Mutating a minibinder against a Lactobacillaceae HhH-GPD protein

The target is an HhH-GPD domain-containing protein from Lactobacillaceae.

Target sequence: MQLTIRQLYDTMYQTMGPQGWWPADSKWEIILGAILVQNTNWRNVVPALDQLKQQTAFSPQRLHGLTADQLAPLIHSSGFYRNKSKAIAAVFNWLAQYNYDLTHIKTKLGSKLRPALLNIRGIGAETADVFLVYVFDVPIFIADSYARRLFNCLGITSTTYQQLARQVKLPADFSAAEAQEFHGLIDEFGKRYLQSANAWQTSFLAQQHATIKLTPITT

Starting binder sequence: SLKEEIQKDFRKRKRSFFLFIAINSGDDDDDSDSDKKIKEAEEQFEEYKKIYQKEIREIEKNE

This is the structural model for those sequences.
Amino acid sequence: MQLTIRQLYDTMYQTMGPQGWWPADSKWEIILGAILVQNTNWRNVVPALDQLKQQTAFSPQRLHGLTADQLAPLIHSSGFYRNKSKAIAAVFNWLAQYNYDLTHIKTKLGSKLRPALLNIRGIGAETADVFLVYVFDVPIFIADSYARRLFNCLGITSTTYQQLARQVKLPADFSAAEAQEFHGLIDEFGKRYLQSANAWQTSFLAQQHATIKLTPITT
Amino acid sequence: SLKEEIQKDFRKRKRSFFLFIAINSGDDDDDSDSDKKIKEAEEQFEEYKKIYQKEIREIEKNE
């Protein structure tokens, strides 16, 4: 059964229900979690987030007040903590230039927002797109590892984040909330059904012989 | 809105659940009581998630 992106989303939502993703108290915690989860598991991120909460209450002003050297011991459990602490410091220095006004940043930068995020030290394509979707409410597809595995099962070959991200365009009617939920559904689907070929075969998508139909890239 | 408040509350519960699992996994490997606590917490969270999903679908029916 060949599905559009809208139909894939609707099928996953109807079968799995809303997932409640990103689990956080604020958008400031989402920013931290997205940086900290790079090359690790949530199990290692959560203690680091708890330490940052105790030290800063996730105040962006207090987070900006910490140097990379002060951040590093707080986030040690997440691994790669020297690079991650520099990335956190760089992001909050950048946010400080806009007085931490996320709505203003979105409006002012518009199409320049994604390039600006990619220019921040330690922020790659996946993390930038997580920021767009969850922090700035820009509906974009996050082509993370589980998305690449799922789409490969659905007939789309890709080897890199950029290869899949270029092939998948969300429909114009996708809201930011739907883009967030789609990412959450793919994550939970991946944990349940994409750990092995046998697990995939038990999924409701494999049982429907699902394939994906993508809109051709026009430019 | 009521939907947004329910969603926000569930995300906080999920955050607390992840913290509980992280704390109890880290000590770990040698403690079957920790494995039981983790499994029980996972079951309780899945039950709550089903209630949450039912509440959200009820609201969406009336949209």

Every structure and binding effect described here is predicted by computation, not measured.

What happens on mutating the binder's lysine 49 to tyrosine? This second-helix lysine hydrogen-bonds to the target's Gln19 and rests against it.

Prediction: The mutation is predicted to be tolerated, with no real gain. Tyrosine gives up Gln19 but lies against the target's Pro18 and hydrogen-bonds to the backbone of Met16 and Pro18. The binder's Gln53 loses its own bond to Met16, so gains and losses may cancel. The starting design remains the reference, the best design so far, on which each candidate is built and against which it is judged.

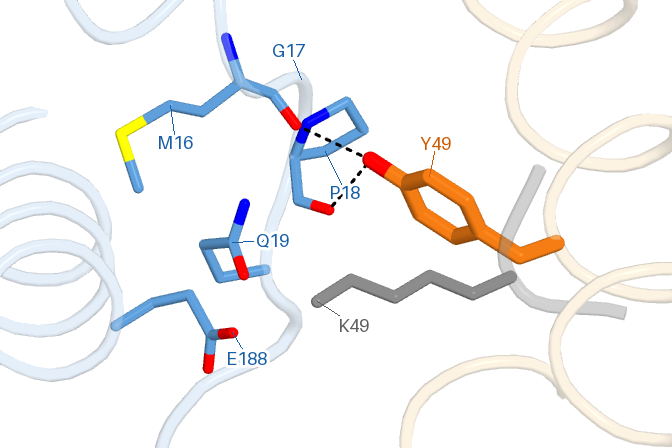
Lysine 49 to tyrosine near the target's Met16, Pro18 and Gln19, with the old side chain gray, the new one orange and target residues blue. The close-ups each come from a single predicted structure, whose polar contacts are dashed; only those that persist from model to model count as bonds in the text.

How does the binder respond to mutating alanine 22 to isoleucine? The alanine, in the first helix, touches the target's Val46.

* * *

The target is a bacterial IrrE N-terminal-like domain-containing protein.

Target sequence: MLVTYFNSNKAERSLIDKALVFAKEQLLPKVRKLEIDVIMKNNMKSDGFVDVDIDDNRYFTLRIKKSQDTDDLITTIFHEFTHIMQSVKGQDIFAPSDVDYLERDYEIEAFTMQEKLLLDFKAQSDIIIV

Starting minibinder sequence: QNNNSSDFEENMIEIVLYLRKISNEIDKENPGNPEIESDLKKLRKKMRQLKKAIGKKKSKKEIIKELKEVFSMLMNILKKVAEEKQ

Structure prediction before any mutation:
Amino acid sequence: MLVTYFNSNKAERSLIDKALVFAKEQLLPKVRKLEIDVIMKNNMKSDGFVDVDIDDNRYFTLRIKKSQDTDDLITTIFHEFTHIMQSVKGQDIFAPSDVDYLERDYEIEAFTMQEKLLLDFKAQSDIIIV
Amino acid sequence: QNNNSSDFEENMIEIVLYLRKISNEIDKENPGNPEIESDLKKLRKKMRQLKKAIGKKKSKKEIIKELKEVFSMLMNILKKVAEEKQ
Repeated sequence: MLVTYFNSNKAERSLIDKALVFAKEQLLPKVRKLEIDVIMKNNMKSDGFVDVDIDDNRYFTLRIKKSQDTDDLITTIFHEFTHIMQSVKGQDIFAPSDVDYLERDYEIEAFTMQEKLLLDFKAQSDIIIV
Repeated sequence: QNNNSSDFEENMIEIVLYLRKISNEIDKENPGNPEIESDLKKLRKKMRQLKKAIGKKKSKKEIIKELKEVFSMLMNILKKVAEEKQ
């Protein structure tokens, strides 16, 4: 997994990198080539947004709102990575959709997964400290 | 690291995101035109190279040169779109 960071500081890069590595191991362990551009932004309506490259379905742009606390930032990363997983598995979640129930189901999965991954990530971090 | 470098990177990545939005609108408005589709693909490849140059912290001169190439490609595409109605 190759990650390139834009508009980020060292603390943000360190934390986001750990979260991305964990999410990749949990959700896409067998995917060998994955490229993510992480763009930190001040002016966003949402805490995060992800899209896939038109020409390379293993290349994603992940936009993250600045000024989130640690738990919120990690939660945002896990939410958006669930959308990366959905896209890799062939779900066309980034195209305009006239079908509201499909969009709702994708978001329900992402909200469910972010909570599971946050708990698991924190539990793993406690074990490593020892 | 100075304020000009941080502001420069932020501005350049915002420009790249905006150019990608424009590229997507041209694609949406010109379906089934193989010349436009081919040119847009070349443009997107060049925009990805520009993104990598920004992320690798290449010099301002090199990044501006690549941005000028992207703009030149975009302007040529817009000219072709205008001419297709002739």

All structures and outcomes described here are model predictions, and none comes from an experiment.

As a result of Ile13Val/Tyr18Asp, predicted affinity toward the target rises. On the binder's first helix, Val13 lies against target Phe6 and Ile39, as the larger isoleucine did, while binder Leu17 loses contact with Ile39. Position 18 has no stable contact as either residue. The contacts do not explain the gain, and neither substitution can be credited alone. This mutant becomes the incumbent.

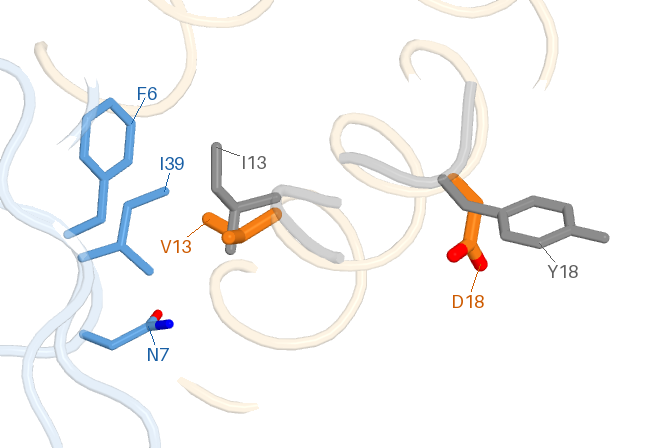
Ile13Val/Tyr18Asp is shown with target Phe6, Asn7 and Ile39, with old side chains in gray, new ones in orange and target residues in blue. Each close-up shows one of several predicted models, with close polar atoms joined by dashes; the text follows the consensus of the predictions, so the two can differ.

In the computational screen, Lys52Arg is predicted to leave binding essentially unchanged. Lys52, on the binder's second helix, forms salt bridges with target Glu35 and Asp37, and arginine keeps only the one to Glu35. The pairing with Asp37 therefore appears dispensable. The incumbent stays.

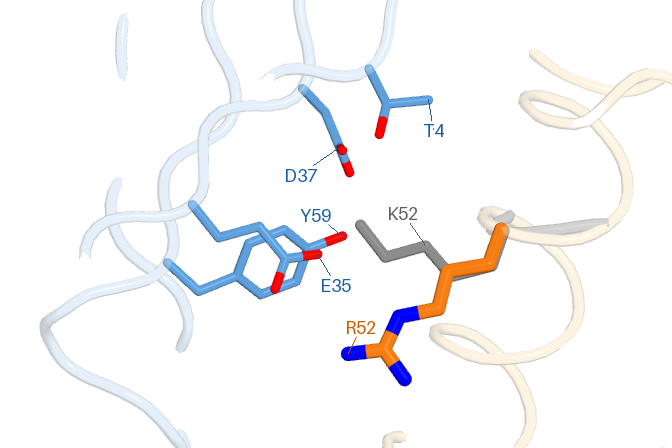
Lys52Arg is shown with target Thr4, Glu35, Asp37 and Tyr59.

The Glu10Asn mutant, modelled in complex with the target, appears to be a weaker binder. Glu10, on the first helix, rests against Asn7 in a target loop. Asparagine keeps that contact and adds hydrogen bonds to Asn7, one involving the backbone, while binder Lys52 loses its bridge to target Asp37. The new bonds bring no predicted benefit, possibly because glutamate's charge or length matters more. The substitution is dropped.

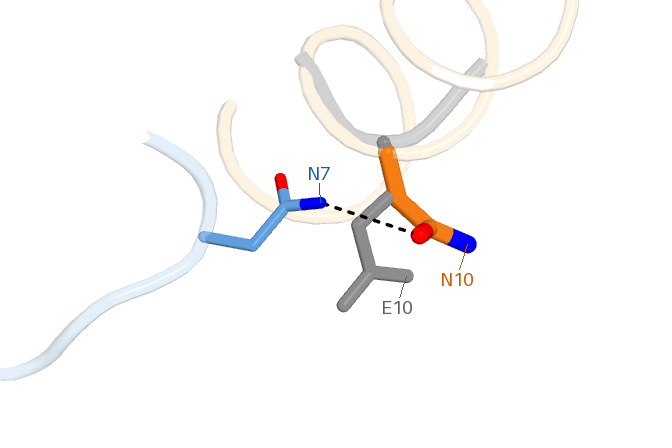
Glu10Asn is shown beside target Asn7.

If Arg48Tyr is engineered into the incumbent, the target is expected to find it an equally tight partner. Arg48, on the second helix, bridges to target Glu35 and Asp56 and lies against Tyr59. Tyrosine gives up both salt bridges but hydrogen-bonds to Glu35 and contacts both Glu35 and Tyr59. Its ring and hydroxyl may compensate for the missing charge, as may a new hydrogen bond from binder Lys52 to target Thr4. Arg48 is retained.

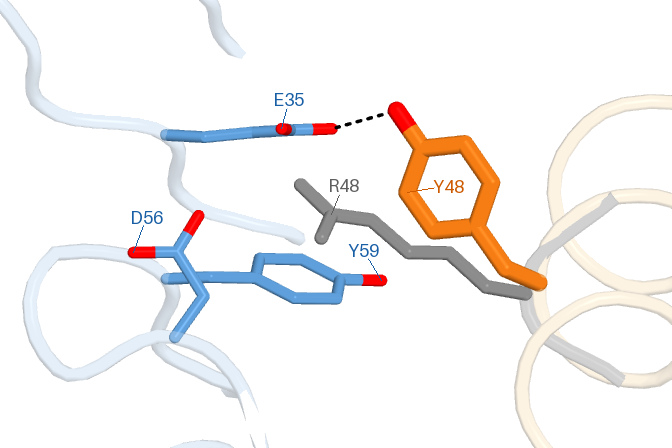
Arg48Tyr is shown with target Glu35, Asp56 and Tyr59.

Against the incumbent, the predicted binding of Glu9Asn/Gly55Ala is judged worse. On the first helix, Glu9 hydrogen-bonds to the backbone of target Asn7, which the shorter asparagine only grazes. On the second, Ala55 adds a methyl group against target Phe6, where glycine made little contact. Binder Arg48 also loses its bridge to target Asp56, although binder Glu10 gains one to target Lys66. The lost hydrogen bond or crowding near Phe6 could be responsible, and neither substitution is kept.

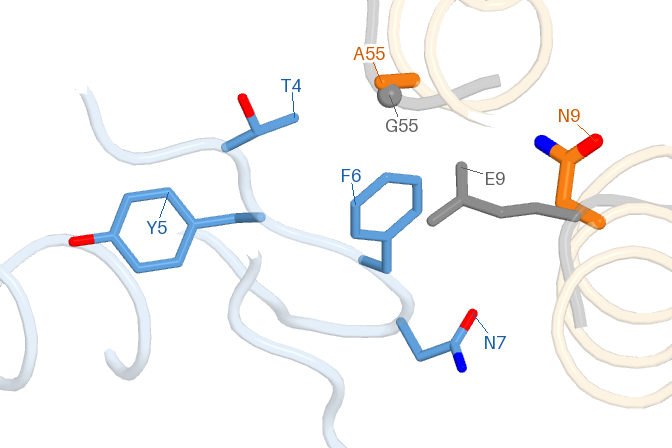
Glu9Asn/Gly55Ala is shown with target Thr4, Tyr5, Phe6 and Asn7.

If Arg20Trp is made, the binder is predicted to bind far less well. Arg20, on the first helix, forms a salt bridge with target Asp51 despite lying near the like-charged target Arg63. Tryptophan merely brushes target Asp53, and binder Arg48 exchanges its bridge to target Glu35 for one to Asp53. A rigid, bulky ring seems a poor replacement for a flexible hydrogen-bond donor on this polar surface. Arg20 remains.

* * *

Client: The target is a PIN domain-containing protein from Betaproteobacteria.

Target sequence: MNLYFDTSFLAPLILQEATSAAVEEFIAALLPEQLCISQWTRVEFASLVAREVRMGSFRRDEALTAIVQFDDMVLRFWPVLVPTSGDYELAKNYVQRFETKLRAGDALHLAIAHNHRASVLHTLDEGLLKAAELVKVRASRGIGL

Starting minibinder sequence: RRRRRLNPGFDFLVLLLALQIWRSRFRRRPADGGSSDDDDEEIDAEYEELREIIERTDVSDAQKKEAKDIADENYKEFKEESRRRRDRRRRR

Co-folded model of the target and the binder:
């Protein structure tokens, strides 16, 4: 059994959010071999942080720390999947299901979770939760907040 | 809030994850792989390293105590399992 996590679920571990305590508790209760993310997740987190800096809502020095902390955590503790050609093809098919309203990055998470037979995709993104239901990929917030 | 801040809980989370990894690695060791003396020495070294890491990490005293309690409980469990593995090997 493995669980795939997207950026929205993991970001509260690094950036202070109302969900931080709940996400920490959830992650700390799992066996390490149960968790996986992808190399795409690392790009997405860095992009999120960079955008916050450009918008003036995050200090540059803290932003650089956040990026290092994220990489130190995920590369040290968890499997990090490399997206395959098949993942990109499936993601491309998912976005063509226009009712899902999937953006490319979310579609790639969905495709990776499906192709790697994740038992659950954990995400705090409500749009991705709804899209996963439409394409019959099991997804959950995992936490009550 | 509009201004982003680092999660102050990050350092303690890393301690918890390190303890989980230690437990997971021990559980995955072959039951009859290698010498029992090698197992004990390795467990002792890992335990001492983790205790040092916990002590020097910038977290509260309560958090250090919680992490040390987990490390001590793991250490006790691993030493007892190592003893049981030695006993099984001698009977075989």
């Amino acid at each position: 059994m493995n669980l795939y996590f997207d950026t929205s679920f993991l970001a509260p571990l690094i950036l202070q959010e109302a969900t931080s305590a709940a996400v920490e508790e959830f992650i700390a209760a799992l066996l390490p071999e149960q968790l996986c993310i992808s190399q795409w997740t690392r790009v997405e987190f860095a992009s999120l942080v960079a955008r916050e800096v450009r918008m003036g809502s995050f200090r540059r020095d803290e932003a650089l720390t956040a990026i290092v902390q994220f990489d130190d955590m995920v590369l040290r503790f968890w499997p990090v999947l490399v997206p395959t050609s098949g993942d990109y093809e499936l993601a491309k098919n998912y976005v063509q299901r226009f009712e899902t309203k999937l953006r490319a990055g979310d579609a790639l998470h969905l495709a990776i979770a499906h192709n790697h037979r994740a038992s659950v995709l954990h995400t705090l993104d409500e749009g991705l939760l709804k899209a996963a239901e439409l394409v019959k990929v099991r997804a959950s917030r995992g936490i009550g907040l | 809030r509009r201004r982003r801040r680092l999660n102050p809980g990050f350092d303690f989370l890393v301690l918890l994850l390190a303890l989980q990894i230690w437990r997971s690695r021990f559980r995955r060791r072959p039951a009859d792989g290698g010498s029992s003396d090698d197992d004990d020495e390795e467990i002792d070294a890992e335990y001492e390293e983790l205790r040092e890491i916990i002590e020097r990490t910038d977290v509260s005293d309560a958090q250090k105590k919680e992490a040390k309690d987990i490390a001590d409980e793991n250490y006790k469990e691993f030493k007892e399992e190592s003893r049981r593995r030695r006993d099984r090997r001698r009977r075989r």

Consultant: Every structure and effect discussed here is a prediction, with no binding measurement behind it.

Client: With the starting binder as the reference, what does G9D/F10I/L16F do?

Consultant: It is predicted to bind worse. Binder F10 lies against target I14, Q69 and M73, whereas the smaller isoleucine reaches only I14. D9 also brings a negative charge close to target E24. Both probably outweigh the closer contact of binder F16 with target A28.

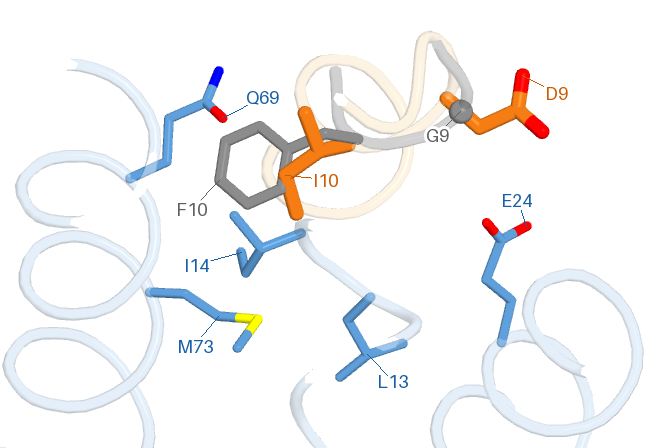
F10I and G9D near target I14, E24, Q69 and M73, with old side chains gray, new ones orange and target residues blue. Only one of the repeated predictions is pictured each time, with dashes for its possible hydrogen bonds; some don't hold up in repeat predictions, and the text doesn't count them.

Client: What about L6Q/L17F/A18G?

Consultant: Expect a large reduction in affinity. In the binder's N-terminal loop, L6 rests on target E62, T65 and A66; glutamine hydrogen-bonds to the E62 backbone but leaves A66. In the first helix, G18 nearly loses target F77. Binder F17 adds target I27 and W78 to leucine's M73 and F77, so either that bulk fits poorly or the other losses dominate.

**INSTRUCTIONS TO FOLLOW**
Please find all lines of the entries that hold the string "effect" and copy them.

**TASK RESPONSE**
Every structure and binding effect described here is predicted by computation, not measured.
Consultant: Every structure and effect discussed here is a prediction, with no binding measurement behind it.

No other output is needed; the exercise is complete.